Estoy seguro que los niños siempre le guardan espacio a la sonrisa, a la imaginación. Pero lamentablemente, millones de niños y niñas en este mundo, aunque logremos sacarle fácilmente una sonrisa y despertarles fácilmente la imaginación, están condenados a crecer en condiciones precarias, injustamente excluidos de los privilegios de la salud, la buena alimentación, la vivienda, la educación y un desarrollo digno.
En el mundo hay niños muriéndose de hambre o de los maltratos de sus familiares. Niños jugando a la guerra con armas de verdad. Niños envueltos en guerras creadas por la incapacidad de los adultos para resolver conflictos sin darse bala, o por la incapacidad de nuestra raza de administrar y distribuir equitativamente las riquezas de la naturaleza. Niños que se alimentan día a día con rabia y con rencor; muestras de generaciones futuras que difícilmente optarán por el amor y el cariño que tanto se les ha negado. Niños con heridas tan hondas como tan difíciles de sanar. Niños en medio del hambre y la pobreza globalizada aunque en su televisor importado puedan ver no sólo a Micky Mouse si no también a otros niños comiendo Big Mac.
Muchos de estos niños que enfrentan el peso de la injusticia social cuando aun lo único que conservan es su linda inocencia, reciben como herencia odios, venganzas y peleas cazadas. Y muchos, también, reciben como herencia una gran carga de avaricia y ambición.
En los niños pensaba aquel sábado de invierno, entre el colorido del carnaval en la loma nevada.

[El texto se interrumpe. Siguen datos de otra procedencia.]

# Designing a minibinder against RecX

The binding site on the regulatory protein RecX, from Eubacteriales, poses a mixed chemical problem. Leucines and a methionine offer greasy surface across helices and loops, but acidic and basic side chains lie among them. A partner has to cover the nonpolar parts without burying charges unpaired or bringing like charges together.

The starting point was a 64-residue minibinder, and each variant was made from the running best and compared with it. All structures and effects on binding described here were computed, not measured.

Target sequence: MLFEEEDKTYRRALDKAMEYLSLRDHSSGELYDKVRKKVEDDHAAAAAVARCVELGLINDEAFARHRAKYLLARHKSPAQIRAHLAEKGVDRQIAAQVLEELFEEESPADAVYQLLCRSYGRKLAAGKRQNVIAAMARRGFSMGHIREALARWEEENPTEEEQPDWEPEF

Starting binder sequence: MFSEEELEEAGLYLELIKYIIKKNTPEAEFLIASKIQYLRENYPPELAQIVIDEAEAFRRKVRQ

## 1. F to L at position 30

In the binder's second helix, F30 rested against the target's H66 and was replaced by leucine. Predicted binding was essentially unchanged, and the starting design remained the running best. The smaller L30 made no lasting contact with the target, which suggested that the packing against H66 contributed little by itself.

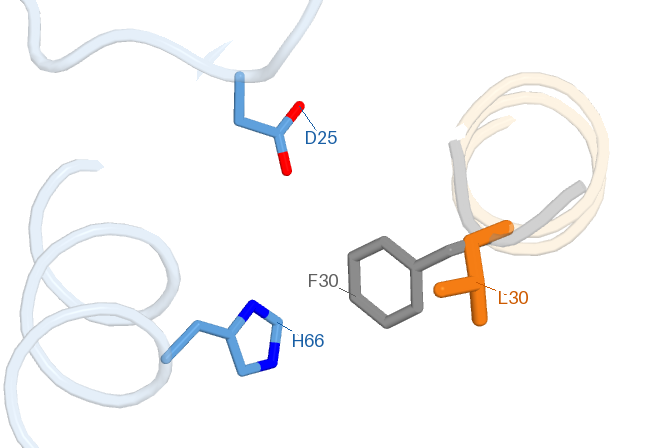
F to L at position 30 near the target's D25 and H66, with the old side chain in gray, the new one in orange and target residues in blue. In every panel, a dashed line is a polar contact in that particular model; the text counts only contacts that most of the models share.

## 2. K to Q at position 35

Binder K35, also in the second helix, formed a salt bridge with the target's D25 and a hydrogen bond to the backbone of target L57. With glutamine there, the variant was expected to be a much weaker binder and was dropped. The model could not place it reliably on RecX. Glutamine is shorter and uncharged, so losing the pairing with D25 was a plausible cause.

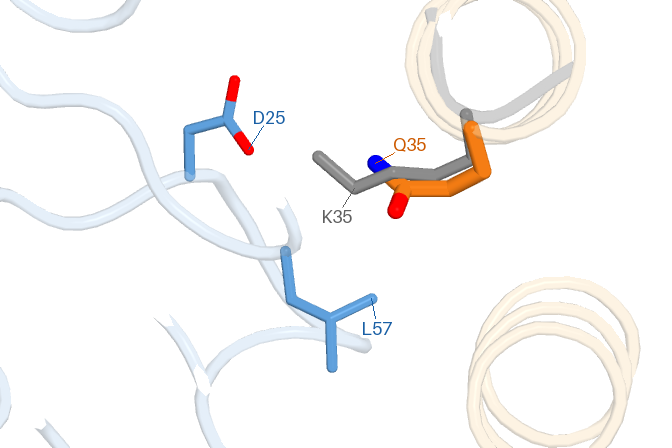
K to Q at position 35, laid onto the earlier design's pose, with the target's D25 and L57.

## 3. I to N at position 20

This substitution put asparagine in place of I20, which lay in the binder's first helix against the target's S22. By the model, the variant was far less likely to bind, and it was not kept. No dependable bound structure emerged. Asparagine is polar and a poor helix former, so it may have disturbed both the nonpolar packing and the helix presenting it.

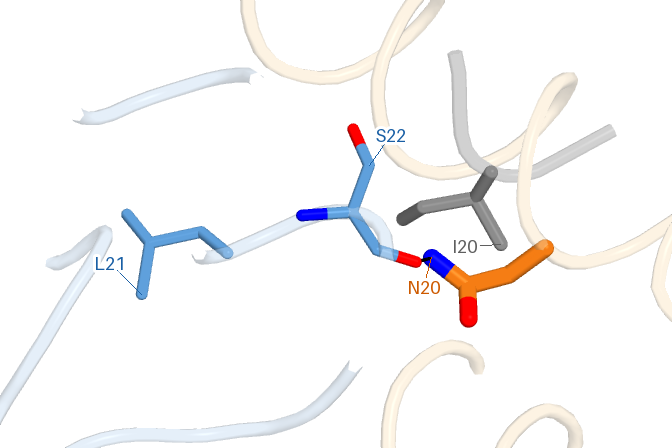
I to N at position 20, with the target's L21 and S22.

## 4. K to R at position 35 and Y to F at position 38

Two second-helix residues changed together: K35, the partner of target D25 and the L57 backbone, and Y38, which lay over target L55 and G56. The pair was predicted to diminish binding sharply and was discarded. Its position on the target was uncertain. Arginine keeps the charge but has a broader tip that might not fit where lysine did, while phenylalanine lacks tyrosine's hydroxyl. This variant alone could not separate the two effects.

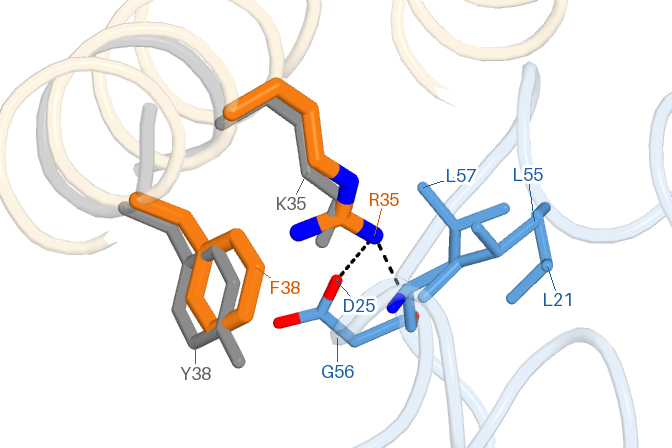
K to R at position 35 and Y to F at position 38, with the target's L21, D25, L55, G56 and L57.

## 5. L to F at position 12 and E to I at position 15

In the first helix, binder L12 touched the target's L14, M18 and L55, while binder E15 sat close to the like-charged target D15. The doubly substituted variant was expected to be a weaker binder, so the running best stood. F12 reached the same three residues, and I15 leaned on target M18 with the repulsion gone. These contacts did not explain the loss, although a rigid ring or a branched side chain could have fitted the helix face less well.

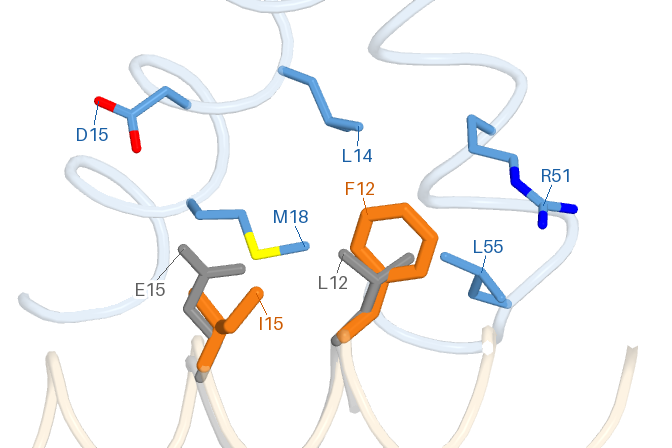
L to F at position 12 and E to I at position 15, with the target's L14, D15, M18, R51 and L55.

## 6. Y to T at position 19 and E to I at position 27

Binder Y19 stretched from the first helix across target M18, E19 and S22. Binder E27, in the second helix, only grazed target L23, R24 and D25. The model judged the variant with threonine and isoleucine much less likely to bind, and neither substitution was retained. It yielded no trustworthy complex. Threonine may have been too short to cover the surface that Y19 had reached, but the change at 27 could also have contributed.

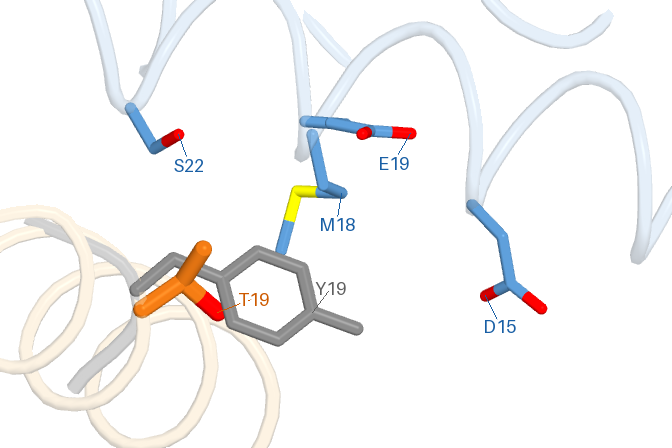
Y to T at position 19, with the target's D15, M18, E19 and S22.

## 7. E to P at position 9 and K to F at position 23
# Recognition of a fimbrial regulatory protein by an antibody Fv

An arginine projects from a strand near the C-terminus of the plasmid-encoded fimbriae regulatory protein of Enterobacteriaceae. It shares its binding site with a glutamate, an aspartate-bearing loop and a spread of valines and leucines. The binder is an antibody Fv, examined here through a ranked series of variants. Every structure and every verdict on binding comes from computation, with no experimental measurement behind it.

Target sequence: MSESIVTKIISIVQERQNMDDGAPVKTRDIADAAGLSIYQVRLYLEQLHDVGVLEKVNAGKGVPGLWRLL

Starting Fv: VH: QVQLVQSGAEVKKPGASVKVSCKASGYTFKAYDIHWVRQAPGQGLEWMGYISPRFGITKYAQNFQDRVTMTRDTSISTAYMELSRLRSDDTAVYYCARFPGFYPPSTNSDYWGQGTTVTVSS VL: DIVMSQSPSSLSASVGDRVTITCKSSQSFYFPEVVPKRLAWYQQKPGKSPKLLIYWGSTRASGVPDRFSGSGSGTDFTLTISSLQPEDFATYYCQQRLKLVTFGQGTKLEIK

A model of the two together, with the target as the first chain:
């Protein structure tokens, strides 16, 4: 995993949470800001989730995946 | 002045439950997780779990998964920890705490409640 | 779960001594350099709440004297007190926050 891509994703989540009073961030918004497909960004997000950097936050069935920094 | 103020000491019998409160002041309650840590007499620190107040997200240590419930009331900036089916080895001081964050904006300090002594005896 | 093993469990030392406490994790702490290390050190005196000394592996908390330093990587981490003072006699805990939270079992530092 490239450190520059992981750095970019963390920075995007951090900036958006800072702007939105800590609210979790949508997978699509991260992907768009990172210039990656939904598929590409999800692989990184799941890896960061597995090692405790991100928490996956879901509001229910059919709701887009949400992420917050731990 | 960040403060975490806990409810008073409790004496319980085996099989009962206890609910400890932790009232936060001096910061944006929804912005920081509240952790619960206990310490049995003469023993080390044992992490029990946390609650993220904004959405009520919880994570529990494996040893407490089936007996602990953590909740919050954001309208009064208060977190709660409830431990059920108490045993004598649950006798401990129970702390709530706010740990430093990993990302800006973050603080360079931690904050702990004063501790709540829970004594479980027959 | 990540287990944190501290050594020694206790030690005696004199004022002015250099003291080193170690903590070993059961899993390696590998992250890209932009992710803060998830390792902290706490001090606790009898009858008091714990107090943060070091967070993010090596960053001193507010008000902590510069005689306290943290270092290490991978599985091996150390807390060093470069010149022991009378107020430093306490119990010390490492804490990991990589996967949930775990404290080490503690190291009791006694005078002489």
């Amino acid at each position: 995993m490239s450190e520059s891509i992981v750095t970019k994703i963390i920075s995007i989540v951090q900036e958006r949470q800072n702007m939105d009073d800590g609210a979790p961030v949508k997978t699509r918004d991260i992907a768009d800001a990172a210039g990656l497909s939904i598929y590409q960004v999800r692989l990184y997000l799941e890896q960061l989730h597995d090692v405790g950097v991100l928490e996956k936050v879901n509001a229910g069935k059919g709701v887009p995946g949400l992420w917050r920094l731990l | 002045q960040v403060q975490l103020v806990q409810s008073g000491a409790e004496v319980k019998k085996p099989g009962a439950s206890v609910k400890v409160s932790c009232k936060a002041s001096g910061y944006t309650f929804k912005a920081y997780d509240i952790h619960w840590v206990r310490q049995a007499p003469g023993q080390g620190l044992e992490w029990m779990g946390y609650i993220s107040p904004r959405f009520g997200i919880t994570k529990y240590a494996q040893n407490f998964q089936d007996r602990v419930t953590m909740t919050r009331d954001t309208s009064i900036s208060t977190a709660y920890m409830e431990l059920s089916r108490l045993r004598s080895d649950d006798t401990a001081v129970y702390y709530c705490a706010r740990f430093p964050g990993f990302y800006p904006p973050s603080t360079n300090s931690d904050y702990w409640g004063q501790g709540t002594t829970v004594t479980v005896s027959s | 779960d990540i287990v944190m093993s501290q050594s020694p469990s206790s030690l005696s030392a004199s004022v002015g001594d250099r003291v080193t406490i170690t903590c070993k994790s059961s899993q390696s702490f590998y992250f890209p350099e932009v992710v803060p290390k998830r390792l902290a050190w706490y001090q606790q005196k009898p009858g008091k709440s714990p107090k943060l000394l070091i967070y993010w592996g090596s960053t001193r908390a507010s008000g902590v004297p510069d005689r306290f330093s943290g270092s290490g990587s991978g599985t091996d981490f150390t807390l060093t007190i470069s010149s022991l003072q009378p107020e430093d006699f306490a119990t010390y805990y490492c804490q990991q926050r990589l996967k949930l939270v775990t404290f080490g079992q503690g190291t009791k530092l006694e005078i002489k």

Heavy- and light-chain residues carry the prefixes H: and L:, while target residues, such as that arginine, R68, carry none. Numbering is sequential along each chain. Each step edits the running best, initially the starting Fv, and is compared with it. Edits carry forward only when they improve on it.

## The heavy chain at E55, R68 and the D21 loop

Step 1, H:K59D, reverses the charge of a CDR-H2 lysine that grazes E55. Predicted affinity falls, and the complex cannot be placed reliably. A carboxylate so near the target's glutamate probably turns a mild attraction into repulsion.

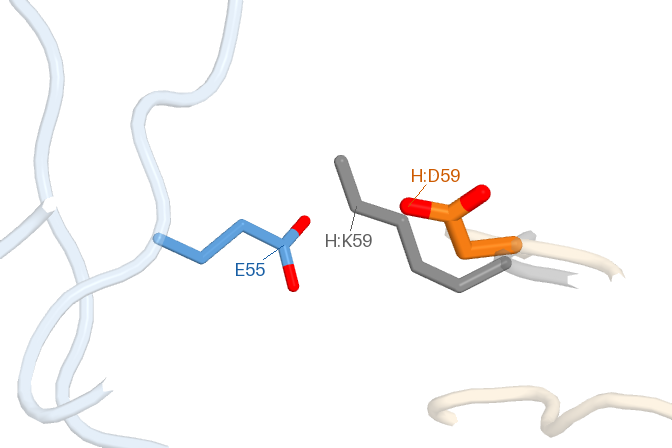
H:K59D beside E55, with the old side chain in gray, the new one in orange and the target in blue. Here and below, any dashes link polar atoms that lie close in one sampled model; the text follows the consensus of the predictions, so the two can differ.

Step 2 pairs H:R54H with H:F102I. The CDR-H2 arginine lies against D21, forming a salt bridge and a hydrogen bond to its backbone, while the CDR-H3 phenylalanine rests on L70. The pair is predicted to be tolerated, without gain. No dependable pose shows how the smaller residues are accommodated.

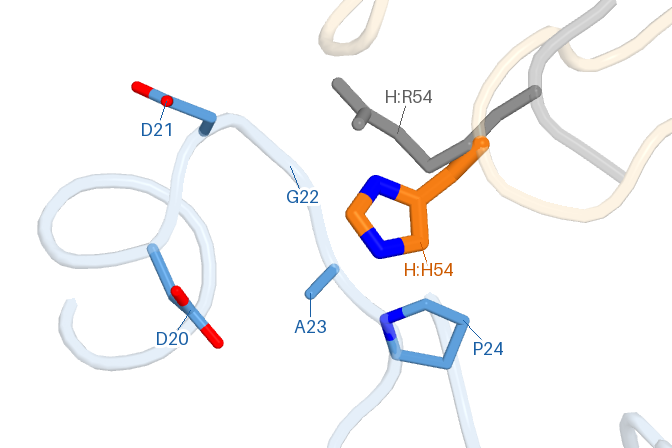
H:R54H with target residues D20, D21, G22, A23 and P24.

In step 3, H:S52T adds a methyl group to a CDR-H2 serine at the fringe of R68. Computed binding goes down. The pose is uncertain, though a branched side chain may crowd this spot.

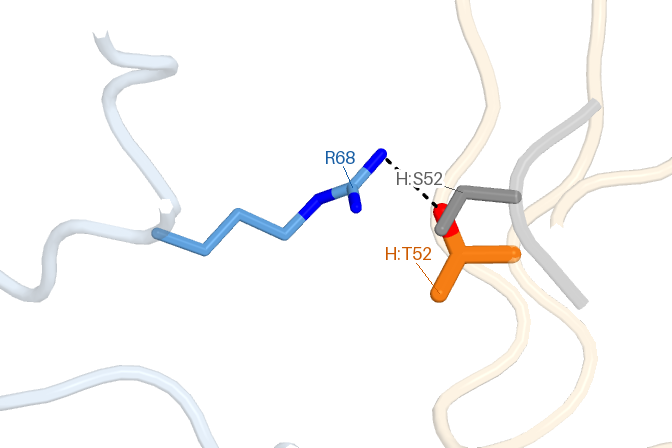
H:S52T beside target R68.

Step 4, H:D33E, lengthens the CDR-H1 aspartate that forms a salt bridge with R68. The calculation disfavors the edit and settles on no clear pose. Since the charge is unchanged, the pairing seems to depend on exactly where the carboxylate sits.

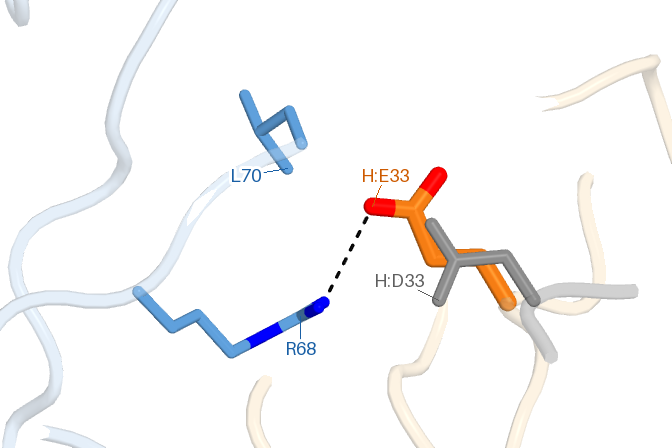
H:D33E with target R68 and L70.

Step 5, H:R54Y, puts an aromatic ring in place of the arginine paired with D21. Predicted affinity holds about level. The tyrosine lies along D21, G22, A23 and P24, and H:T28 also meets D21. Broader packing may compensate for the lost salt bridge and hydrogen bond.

Definitivamente hay cosas que le ayudan a uno a soportar la ferocidad de un invierno como éste. Cosas como el resplandor sobre la nieve en las noches de luna llena o los días soleados en campos de fortuna. Cosas como las travesuras inocentes de los niños o las carcajadas con los amigos en un café o un bar. Pero sobre todo, cosas como la sonrisa de aquella trigueña que me acompañaba esa tarde en la colina.